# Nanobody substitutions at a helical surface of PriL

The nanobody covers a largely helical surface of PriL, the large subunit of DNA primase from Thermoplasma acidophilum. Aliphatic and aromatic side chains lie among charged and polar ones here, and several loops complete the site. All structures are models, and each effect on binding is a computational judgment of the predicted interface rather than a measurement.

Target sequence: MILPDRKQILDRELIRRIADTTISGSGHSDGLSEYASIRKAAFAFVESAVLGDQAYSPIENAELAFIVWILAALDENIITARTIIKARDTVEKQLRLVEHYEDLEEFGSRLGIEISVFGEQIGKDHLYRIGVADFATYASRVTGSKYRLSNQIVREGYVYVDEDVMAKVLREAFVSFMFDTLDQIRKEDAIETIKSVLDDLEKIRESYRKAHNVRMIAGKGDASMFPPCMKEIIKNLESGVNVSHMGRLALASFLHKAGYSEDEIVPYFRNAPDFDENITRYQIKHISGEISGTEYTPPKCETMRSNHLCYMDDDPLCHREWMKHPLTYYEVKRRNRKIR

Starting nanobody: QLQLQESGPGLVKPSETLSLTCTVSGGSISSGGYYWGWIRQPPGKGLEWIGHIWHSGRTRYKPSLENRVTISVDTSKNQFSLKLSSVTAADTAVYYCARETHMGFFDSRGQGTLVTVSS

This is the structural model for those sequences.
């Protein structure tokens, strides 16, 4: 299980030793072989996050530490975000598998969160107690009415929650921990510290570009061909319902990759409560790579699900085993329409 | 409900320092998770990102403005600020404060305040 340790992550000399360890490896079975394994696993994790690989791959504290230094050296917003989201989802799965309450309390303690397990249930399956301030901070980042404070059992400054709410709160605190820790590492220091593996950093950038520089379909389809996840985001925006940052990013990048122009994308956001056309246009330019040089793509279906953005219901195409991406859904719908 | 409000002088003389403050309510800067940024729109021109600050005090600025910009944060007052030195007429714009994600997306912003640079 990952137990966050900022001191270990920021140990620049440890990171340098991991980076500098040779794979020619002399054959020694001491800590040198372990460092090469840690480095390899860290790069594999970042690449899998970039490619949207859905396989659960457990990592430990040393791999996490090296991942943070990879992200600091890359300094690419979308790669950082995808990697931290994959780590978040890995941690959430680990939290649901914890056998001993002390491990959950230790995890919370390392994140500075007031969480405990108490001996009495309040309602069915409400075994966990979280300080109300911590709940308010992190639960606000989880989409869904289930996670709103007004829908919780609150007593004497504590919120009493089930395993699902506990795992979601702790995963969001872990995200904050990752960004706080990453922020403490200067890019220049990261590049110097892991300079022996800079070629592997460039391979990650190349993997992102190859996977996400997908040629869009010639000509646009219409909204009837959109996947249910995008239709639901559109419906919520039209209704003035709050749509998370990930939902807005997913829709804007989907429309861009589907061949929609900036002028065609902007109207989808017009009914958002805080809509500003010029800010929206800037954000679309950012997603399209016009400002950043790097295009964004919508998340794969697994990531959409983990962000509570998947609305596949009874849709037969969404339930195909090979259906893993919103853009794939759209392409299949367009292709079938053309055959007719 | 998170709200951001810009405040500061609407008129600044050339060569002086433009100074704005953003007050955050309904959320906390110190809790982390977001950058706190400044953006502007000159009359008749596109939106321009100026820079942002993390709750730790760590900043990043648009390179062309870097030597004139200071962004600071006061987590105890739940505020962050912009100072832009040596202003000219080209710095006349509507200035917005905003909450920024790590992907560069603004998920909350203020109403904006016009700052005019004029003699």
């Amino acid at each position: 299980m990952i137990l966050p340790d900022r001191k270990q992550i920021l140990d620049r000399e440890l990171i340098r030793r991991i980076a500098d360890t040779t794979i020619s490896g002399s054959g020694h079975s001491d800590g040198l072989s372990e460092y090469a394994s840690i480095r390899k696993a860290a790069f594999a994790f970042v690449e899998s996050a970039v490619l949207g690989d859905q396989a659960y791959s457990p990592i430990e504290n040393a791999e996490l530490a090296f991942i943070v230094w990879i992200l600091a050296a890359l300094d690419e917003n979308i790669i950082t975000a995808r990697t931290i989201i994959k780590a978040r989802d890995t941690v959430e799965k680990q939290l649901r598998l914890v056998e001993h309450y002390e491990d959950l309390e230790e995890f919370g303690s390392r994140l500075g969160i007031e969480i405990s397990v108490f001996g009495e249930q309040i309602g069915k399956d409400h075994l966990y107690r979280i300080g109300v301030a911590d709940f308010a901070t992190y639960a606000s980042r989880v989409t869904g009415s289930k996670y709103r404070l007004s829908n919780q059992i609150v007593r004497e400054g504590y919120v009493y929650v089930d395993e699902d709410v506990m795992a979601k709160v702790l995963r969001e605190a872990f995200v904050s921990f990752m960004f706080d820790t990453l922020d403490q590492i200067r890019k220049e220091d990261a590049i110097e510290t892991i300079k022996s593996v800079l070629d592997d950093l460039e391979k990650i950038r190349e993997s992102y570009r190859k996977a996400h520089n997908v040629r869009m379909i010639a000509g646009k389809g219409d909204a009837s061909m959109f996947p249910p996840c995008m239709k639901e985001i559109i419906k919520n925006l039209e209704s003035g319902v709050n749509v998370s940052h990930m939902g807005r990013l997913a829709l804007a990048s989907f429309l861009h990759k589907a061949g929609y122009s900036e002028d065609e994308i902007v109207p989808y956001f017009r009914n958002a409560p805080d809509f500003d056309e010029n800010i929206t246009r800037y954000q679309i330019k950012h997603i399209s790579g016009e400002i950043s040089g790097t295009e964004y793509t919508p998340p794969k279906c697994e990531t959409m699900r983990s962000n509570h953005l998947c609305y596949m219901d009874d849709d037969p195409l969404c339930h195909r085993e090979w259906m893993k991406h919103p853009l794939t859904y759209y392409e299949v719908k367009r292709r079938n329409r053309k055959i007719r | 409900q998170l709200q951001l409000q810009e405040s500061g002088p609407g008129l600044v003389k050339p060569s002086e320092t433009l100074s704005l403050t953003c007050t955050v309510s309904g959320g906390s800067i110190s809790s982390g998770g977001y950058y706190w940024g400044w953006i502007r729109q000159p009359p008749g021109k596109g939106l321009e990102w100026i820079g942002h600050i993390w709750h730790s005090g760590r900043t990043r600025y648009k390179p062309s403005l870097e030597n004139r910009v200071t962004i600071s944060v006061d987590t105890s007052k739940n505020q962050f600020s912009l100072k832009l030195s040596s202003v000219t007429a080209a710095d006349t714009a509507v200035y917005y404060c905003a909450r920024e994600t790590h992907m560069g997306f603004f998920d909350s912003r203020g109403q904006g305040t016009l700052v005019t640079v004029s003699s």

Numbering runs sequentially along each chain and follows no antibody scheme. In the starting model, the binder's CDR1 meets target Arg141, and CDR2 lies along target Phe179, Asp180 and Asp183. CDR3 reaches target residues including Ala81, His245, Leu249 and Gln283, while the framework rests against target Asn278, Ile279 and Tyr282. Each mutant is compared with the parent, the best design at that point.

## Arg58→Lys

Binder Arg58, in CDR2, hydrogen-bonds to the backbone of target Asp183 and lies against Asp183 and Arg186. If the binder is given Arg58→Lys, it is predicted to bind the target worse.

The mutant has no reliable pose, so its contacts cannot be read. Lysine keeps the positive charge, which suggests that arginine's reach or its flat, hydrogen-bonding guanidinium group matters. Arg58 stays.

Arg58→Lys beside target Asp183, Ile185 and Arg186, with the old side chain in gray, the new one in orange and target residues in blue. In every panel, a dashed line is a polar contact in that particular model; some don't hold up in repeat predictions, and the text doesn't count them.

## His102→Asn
____________________
Directions>
Write the records out once more, exactly as shown.

Result of the exercise>
# Nanobody substitutions at a helical surface of PriL

The nanobody covers a largely helical surface of PriL, the large subunit of DNA primase from Thermoplasma acidophilum. Aliphatic and aromatic side chains lie among charged and polar ones here, and several loops complete the site. All structures are models, and each effect on binding is a computational judgment of the predicted interface rather than a measurement.

Target sequence: MILPDRKQILDRELIRRIADTTISGSGHSDGLSEYASIRKAAFAFVESAVLGDQAYSPIENAELAFIVWILAALDENIITARTIIKARDTVEKQLRLVEHYEDLEEFGSRLGIEISVFGEQIGKDHLYRIGVADFATYASRVTGSKYRLSNQIVREGYVYVDEDVMAKVLREAFVSFMFDTLDQIRKEDAIETIKSVLDDLEKIRESYRKAHNVRMIAGKGDASMFPPCMKEIIKNLESGVNVSHMGRLALASFLHKAGYSEDEIVPYFRNAPDFDENITRYQIKHISGEISGTEYTPPKCETMRSNHLCYMDDDPLCHREWMKHPLTYYEVKRRNRKIR

Starting nanobody: QLQLQESGPGLVKPSETLSLTCTVSGGSISSGGYYWGWIRQPPGKGLEWIGHIWHSGRTRYKPSLENRVTISVDTSKNQFSLKLSSVTAADTAVYYCARETHMGFFDSRGQGTLVTVSS

This is the structural model for those sequences.
């Protein structure tokens, strides 16, 4: 299980030793072989996050530490975000598998969160107690009415929650921990510290570009061909319902990759409560790579699900085993329409 | 409900320092998770990102403005600020404060305040 340790992550000399360890490896079975394994696993994790690989791959504290230094050296917003989201989802799965309450309390303690397990249930399956301030901070980042404070059992400054709410709160605190820790590492220091593996950093950038520089379909389809996840985001925006940052990013990048122009994308956001056309246009330019040089793509279906953005219901195409991406859904719908 | 409000002088003389403050309510800067940024729109021109600050005090600025910009944060007052030195007429714009994600997306912003640079 990952137990966050900022001191270990920021140990620049440890990171340098991991980076500098040779794979020619002399054959020694001491800590040198372990460092090469840690480095390899860290790069594999970042690449899998970039490619949207859905396989659960457990990592430990040393791999996490090296991942943070990879992200600091890359300094690419979308790669950082995808990697931290994959780590978040890995941690959430680990939290649901914890056998001993002390491990959950230790995890919370390392994140500075007031969480405990108490001996009495309040309602069915409400075994966990979280300080109300911590709940308010992190639960606000989880989409869904289930996670709103007004829908919780609150007593004497504590919120009493089930395993699902506990795992979601702790995963969001872990995200904050990752960004706080990453922020403490200067890019220049990261590049110097892991300079022996800079070629592997460039391979990650190349993997992102190859996977996400997908040629869009010639000509646009219409909204009837959109996947249910995008239709639901559109419906919520039209209704003035709050749509998370990930939902807005997913829709804007989907429309861009589907061949929609900036002028065609902007109207989808017009009914958002805080809509500003010029800010929206800037954000679309950012997603399209016009400002950043790097295009964004919508998340794969697994990531959409983990962000509570998947609305596949009874849709037969969404339930195909090979259906893993919103853009794939759209392409299949367009292709079938053309055959007719 | 998170709200951001810009405040500061609407008129600044050339060569002086433009100074704005953003007050955050309904959320906390110190809790982390977001950058706190400044953006502007000159009359008749596109939106321009100026820079942002993390709750730790760590900043990043648009390179062309870097030597004139200071962004600071006061987590105890739940505020962050912009100072832009040596202003000219080209710095006349509507200035917005905003909450920024790590992907560069603004998920909350203020109403904006016009700052005019004029003699």
């Amino acid at each position: 299980m990952i137990l966050p340790d900022r001191k270990q992550i920021l140990d620049r000399e440890l990171i340098r030793r991991i980076a500098d360890t040779t794979i020619s490896g002399s054959g020694h079975s001491d800590g040198l072989s372990e460092y090469a394994s840690i480095r390899k696993a860290a790069f594999a994790f970042v690449e899998s996050a970039v490619l949207g690989d859905q396989a659960y791959s457990p990592i430990e504290n040393a791999e996490l530490a090296f991942i943070v230094w990879i992200l600091a050296a890359l300094d690419e917003n979308i790669i950082t975000a995808r990697t931290i989201i994959k780590a978040r989802d890995t941690v959430e799965k680990q939290l649901r598998l914890v056998e001993h309450y002390e491990d959950l309390e230790e995890f919370g303690s390392r994140l500075g969160i007031e969480i405990s397990v108490f001996g009495e249930q309040i309602g069915k399956d409400h075994l966990y107690r979280i300080g109300v301030a911590d709940f308010a901070t992190y639960a606000s980042r989880v989409t869904g009415s289930k996670y709103r404070l007004s829908n919780q059992i609150v007593r004497e400054g504590y919120v009493y929650v089930d395993e699902d709410v506990m795992a979601k709160v702790l995963r969001e605190a872990f995200v904050s921990f990752m960004f706080d820790t990453l922020d403490q590492i200067r890019k220049e220091d990261a590049i110097e510290t892991i300079k022996s593996v800079l070629d592997d950093l460039e391979k990650i950038r190349e993997s992102y570009r190859k996977a996400h520089n997908v040629r869009m379909i010639a000509g646009k389809g219409d909204a009837s061909m959109f996947p249910p996840c995008m239709k639901e985001i559109i419906k919520n925006l039209e209704s003035g319902v709050n749509v998370s940052h990930m939902g807005r990013l997913a829709l804007a990048s989907f429309l861009h990759k589907a061949g929609y122009s900036e002028d065609e994308i902007v109207p989808y956001f017009r009914n958002a409560p805080d809509f500003d056309e010029n800010i929206t246009r800037y954000q679309i330019k950012h997603i399209s790579g016009e400002i950043s040089g790097t295009e964004y793509t919508p998340p794969k279906c697994e990531t959409m699900r983990s962000n509570h953005l998947c609305y596949m219901d009874d849709d037969p195409l969404c339930h195909r085993e090979w259906m893993k991406h919103p853009l794939t859904y759209y392409e299949v719908k367009r292709r079938n329409r053309k055959i007719r | 409900q998170l709200q951001l409000q810009e405040s500061g002088p609407g008129l600044v003389k050339p060569s002086e320092t433009l100074s704005l403050t953003c007050t955050v309510s309904g959320g906390s800067i110190s809790s982390g998770g977001y950058y706190w940024g400044w953006i502007r729109q000159p009359p008749g021109k596109g939106l321009e990102w100026i820079g942002h600050i993390w709750h730790s005090g760590r900043t990043r600025y648009k390179p062309s403005l870097e030597n004139r910009v200071t962004i600071s944060v006061d987590t105890s007052k739940n505020q962050f600020s912009l100072k832009l030195s040596s202003v000219t007429a080209a710095d006349t714009a509507v200035y917005y404060c905003a909450r920024e994600t790590h992907m560069g997306f603004f998920d909350s912003r203020g109403q904006g305040t016009l700052v005019t640079v004029s003699s």

Numbering runs sequentially along each chain and follows no antibody scheme. In the starting model, the binder's CDR1 meets target Arg141, and CDR2 lies along target Phe179, Asp180 and Asp183. CDR3 reaches target residues including Ala81, His245, Leu249 and Gln283, while the framework rests against target Asn278, Ile279 and Tyr282. Each mutant is compared with the parent, the best design at that point.

## Arg58→Lys

Binder Arg58, in CDR2, hydrogen-bonds to the backbone of target Asp183 and lies against Asp183 and Arg186. If the binder is given Arg58→Lys, it is predicted to bind the target worse.

The mutant has no reliable pose, so its contacts cannot be read. Lysine keeps the positive charge, which suggests that arginine's reach or its flat, hydrogen-bonding guanidinium group matters. Arg58 stays.

Arg58→Lys beside target Asp183, Ile185 and Arg186, with the old side chain in gray, the new one in orange and target residues in blue. In every panel, a dashed line is a polar contact in that particular model; some don't hold up in repeat predictions, and the text doesn't count them.

## His102→Asn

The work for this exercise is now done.